在封印前的一道身影,讓他臉上全部的神情頓時僵硬起來。
并非死神打扮,普通和服,只是一張和朽木白哉極其相似的臉,以及佩戴在頭上銀色的“牽星箝”將他的身份完全顯示出來。
“朽木蒼純。”村正喊出一個名字,冷笑著,毫不客氣嘲諷:“我還以為你死了。”
“和死過一次沒什么區別。”朽木蒼純微笑,語氣溫和。
村正握住刀:“你為什么會出現在這?”
“來阻止你。”朽木蒼純輕聲,“放棄吧,他不該再.”
“不該再什么?”村正打斷他的話,毫不客氣反問,“朽木蒼純,你覺得你有那個本事來阻止我嗎?”
“病秧子”
朽木蒼純話語一頓:“不管可不可以,這是朽木家應當承擔起的。”
“也是我該承擔的。”
“畢竟——”
他把手舉起,拔刀出鞘。
“死神的把戲對我無效。”村正舉起手,就要發動自己的能力。
可在此時。
朽木蒼純另一只手舉起,覆蓋住自己的臉:“你和響河,已經和這個世界脫軌太久。”
“世界并非一塵不變。”
“總有比我們還要天才的家伙突然出現,然后把整個世界攪得天翻地覆。”
村正瞇起眼:“你是說”
“漩渦鳴人那個家伙”
朽木蒼純沒有理會他,從他指尖之下,乳白色的物質蠕動涌出:“自從在得到以后,我還從未使用過這份力量。
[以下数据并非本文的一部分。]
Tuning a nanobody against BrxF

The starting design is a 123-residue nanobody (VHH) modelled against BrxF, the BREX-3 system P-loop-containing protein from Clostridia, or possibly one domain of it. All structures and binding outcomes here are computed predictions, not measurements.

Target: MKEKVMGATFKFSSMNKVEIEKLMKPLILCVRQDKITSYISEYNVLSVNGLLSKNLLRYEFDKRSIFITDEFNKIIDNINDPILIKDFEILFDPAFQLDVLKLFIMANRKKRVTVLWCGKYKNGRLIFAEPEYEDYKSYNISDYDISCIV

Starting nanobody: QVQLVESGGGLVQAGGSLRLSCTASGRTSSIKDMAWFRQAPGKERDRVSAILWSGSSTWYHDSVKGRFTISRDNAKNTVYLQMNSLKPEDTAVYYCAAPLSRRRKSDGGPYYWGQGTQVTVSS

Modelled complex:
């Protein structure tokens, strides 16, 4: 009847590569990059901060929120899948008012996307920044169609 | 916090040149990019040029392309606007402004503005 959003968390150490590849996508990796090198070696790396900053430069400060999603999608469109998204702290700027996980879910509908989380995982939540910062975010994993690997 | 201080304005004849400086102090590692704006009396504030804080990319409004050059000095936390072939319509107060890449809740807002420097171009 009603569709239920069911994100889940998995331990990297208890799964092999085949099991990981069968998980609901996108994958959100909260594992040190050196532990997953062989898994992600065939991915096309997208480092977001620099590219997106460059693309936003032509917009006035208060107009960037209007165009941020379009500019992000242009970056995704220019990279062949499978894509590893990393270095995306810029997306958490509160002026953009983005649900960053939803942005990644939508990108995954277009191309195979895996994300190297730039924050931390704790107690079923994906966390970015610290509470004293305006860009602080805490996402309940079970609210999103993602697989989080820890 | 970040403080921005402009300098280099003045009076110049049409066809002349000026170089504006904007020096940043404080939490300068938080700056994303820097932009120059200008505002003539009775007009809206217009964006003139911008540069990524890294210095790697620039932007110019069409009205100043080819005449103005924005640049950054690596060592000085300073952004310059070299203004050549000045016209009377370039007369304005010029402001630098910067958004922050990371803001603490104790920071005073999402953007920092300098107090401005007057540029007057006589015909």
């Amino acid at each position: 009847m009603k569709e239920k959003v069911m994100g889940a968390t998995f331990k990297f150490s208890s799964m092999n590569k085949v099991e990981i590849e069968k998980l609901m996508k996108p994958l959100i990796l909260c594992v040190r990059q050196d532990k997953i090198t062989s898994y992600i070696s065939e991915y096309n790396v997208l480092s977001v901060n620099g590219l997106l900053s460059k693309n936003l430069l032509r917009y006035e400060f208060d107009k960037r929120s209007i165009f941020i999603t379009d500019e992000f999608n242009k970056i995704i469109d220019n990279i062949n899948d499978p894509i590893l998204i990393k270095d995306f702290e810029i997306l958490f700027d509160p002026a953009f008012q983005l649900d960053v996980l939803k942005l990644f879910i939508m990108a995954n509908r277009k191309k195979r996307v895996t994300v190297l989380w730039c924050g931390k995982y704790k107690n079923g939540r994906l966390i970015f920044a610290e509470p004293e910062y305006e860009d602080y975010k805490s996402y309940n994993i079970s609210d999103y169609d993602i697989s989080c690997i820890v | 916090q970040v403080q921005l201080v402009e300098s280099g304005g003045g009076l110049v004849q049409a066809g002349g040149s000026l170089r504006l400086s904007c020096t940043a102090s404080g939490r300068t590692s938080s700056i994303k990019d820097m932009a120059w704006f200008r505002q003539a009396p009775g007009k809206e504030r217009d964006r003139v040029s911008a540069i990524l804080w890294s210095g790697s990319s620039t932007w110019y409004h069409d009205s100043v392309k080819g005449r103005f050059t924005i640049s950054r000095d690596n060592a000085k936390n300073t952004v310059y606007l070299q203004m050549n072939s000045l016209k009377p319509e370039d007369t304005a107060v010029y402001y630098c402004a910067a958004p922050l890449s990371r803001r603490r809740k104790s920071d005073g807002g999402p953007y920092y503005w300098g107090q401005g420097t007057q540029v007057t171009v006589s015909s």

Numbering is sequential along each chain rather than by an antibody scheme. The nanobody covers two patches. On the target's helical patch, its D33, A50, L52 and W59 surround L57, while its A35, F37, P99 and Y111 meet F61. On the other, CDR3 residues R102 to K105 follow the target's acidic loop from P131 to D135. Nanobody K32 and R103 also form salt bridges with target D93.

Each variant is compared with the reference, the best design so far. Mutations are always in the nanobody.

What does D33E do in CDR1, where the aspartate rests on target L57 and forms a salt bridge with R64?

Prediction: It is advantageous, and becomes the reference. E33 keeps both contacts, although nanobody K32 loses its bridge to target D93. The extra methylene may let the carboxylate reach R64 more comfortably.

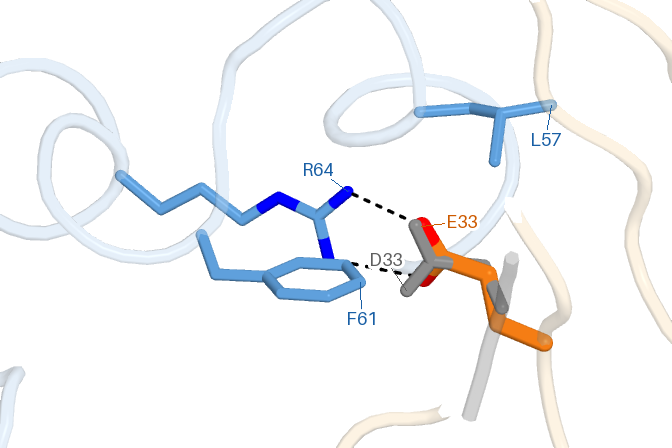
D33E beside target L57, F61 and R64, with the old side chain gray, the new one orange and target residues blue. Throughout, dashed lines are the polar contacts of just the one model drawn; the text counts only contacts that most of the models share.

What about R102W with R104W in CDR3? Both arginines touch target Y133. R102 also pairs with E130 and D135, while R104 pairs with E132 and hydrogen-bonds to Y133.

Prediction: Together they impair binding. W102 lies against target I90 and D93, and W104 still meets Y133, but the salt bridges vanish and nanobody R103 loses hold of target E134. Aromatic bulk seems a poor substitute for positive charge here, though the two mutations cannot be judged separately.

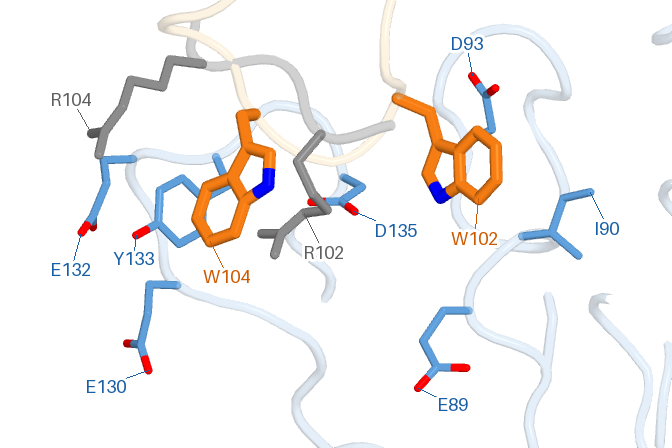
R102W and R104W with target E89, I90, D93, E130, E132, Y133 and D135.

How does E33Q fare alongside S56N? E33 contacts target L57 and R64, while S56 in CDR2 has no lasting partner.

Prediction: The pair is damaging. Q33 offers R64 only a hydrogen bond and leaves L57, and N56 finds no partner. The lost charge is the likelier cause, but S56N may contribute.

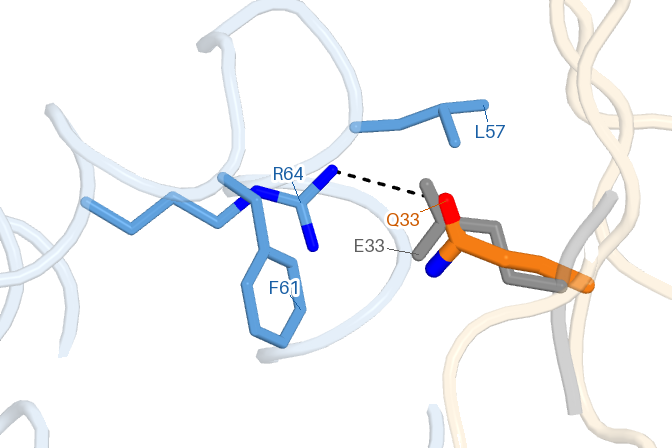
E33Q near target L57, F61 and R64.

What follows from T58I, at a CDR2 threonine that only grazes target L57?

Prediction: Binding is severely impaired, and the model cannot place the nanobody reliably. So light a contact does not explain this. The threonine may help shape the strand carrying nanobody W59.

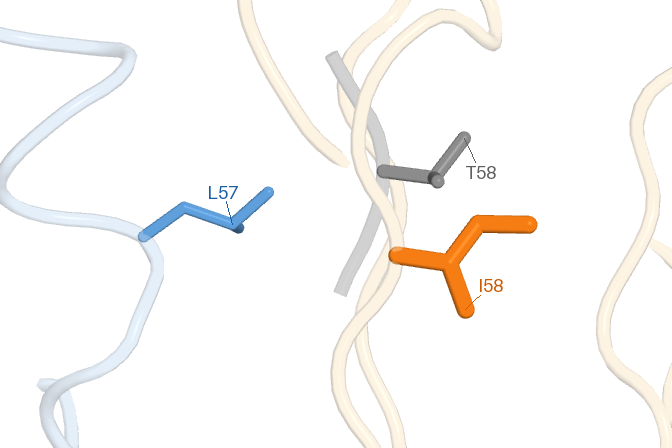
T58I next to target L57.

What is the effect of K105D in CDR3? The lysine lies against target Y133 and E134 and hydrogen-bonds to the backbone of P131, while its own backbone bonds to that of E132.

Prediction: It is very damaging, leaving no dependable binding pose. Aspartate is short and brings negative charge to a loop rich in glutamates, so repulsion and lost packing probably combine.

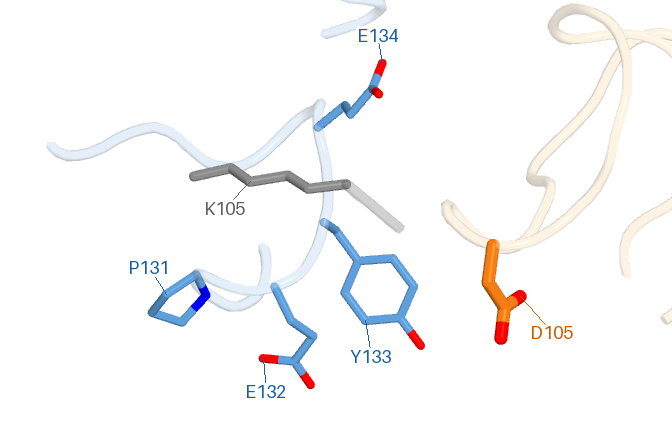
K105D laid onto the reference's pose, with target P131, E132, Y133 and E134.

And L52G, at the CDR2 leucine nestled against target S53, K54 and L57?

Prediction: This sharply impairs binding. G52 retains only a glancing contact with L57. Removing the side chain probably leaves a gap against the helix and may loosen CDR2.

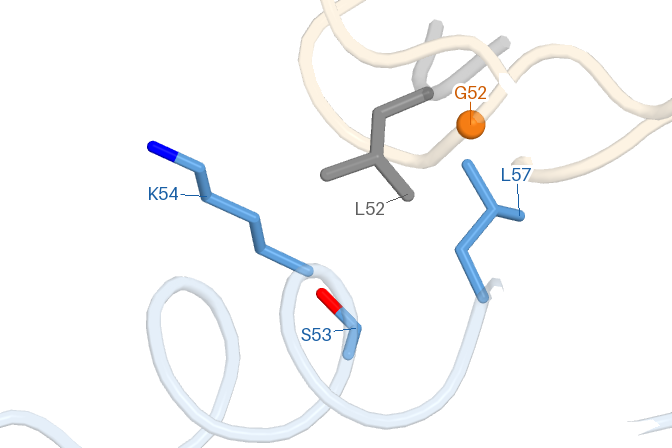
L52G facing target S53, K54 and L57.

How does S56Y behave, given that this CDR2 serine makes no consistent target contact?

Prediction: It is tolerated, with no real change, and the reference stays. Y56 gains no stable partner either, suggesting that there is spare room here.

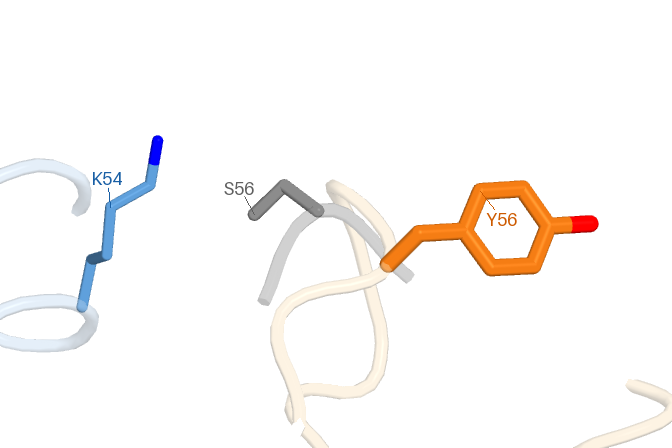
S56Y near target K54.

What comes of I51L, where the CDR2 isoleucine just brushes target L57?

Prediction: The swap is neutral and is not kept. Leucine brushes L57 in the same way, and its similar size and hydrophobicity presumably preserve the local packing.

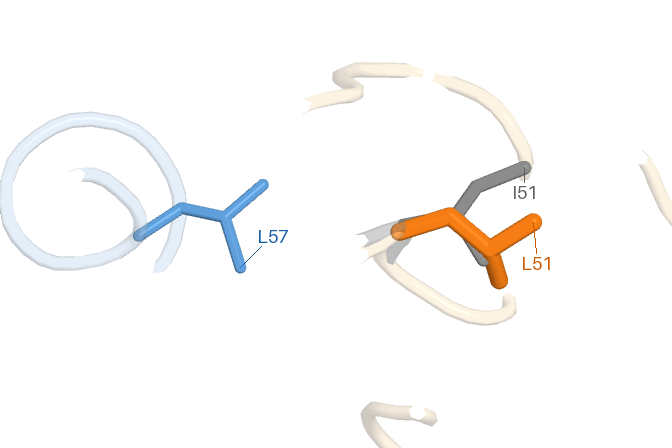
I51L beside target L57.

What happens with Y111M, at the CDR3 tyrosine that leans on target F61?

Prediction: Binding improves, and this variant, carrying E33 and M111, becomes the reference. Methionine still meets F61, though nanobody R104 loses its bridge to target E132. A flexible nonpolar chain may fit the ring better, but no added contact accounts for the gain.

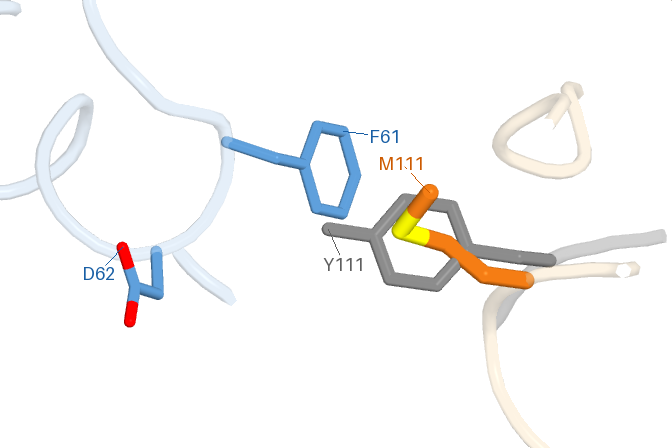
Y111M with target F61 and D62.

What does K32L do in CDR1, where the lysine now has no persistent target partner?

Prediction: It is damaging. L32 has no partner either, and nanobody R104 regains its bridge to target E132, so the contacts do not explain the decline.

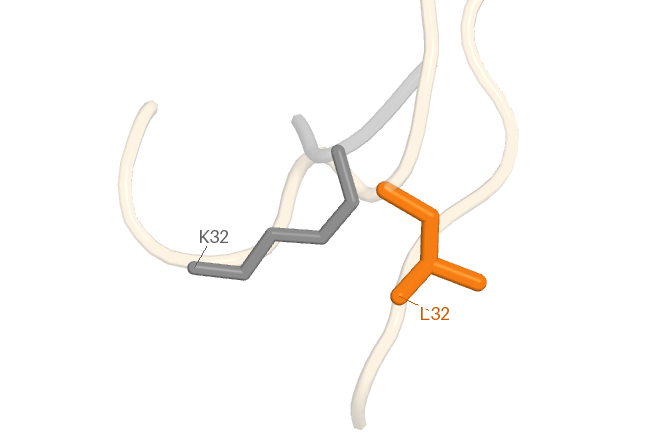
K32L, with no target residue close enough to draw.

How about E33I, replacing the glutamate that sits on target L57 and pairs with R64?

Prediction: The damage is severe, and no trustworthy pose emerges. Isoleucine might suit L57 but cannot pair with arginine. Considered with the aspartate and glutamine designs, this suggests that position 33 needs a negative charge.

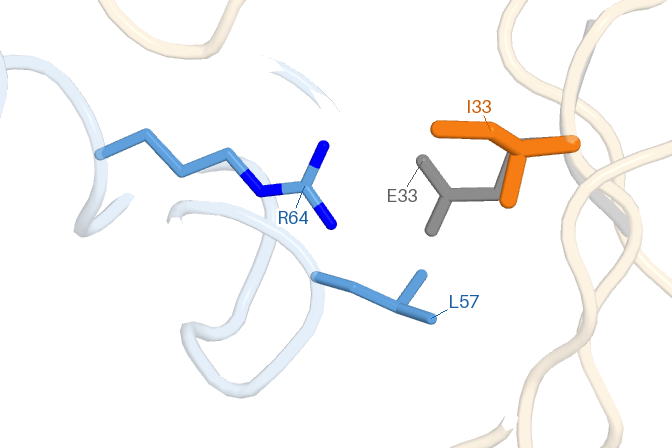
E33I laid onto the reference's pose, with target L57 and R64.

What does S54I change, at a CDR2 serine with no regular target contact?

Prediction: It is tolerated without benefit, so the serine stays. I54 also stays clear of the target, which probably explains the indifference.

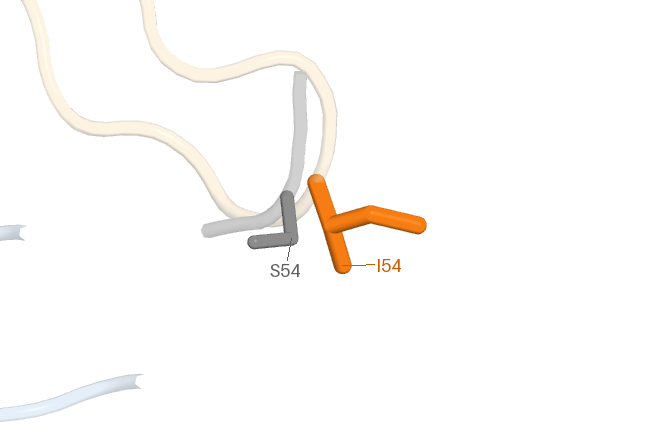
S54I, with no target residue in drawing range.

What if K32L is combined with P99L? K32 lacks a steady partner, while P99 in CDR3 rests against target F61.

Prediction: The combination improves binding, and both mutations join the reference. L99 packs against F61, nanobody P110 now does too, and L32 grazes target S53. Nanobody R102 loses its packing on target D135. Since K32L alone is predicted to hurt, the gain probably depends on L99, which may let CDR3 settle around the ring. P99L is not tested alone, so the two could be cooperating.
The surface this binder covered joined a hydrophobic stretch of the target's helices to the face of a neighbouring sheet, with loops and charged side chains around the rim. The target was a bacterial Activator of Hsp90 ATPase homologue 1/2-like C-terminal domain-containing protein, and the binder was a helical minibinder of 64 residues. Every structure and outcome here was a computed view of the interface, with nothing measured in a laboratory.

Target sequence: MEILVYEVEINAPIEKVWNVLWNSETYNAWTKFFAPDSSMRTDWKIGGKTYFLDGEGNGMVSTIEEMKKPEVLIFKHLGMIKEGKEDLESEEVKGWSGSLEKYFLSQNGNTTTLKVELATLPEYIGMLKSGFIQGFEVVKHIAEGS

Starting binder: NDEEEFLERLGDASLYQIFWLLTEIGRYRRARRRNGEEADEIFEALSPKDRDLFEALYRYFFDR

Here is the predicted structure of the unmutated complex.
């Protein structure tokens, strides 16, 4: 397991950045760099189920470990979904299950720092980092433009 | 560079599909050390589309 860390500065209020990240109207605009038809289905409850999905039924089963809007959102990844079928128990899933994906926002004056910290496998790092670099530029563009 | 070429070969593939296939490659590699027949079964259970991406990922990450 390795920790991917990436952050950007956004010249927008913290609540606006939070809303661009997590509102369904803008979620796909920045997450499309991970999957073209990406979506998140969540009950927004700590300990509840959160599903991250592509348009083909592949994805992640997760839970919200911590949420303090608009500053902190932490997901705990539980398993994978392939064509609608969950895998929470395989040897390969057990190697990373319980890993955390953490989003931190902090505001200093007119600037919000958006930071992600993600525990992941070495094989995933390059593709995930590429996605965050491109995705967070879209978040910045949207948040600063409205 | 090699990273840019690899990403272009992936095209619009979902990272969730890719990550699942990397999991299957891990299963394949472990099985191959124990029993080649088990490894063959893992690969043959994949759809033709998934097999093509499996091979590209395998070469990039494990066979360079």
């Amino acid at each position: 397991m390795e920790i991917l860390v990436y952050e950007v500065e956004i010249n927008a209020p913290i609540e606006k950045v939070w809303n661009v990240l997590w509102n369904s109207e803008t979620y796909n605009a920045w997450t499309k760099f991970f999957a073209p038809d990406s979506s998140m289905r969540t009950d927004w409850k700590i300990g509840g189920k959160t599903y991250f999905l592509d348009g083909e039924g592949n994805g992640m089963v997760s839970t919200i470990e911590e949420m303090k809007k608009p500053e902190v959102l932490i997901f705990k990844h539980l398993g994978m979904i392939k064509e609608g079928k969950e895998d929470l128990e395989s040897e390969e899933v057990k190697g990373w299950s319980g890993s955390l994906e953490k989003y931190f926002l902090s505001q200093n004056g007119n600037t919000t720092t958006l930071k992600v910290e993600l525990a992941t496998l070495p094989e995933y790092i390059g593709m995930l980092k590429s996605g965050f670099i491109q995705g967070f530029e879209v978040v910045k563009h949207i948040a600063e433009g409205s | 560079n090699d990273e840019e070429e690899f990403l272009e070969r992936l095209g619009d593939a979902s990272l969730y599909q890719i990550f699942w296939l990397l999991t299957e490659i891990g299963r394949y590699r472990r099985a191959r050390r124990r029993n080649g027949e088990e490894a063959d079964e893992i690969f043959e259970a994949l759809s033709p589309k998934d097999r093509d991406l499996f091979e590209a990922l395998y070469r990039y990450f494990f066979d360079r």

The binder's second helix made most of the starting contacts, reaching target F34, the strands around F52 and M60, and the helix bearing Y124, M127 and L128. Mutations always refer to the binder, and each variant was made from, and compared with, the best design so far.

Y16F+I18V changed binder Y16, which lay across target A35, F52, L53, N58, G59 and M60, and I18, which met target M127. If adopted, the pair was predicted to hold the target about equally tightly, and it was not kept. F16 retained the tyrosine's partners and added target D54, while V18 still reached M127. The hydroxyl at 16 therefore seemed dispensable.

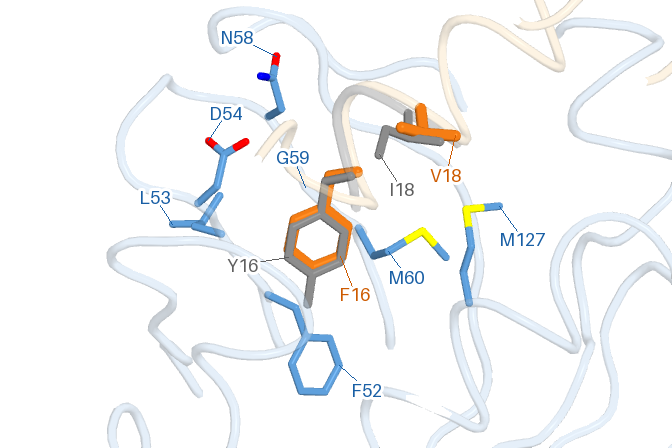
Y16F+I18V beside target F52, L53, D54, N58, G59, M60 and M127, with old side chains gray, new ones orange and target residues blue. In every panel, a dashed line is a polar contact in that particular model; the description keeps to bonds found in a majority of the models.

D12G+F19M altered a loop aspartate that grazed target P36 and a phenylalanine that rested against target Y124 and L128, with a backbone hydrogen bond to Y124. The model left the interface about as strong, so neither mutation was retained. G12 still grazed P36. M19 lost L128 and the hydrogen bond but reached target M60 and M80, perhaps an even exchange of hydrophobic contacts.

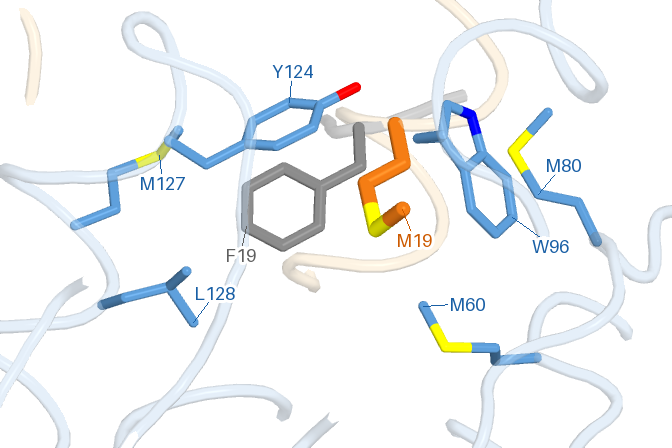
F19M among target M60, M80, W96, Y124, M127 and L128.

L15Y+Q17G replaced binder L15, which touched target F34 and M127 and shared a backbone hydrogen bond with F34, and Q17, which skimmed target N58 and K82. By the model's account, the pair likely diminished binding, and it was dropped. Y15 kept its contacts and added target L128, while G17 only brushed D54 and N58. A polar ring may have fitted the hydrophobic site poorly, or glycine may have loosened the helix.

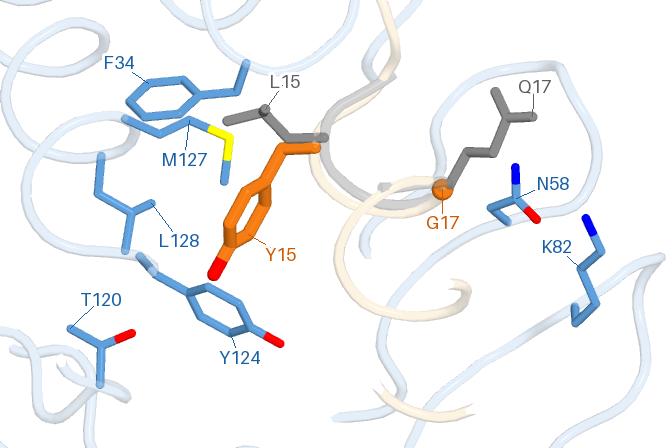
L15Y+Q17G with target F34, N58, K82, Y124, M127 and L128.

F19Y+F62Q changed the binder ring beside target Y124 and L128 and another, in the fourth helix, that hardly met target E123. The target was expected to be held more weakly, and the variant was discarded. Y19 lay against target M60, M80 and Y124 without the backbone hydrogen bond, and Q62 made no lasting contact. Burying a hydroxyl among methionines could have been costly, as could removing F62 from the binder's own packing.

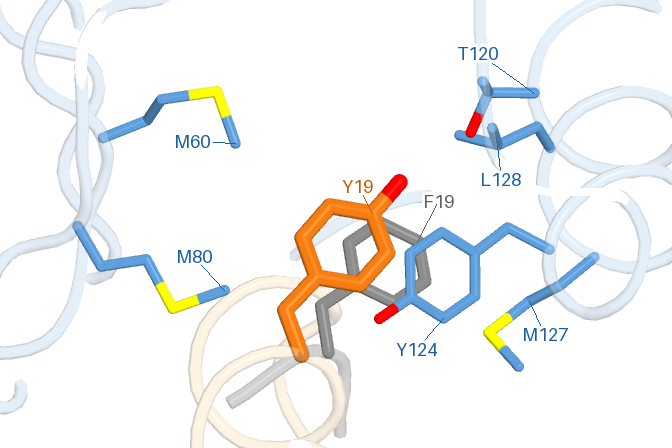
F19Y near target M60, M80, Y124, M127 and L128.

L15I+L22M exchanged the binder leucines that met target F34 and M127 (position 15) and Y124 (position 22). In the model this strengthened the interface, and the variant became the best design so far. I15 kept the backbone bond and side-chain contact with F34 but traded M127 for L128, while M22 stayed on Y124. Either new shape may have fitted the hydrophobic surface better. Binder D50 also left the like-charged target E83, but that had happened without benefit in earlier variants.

”
“這很不體面,但我別無選擇。”
村正瞳仁擴張:“這是.”
“虛!”
假面蔓延,頃刻之間就將朽木蒼純的腦袋覆蓋,腳下扭動,瞬步而出,揮刀斬去。
村正迎擊。
哐當聲響,火星迸濺。
他的臉頰不禁扭曲。
朽木蒼純變強了。
這個家伙雖有足以比肩響河的天賦,可身體太過虛弱,天賦又沒強到浮竹十四郎那種程度,能夠違背身體限制地變強。
在響河進入朽木家的時候,他就已經是副隊長。
可直到響河被封印起來時,他也依舊是副隊長。
否則當初
朽木銀嶺那個家伙,也就不用費盡心思,給自己挑選出那么優秀的一位女婿。
可現在,他的實力,不受身體限制。
具備“隊長級”的能力。
因為這種“虛化”的力量嗎?
而且朽木蒼純的自信,并非無的放矢,村正的能力只能影響到“死神”,而“虛”的能力無法干涉。
最為關鍵的是。
村正身上本就有傷,九喇嘛給他留下的。
在“肉雫唼”體內治療,也只是將那些會過于影響到行動的傷口愈合,并沒有完全治愈,那點時間還不足夠。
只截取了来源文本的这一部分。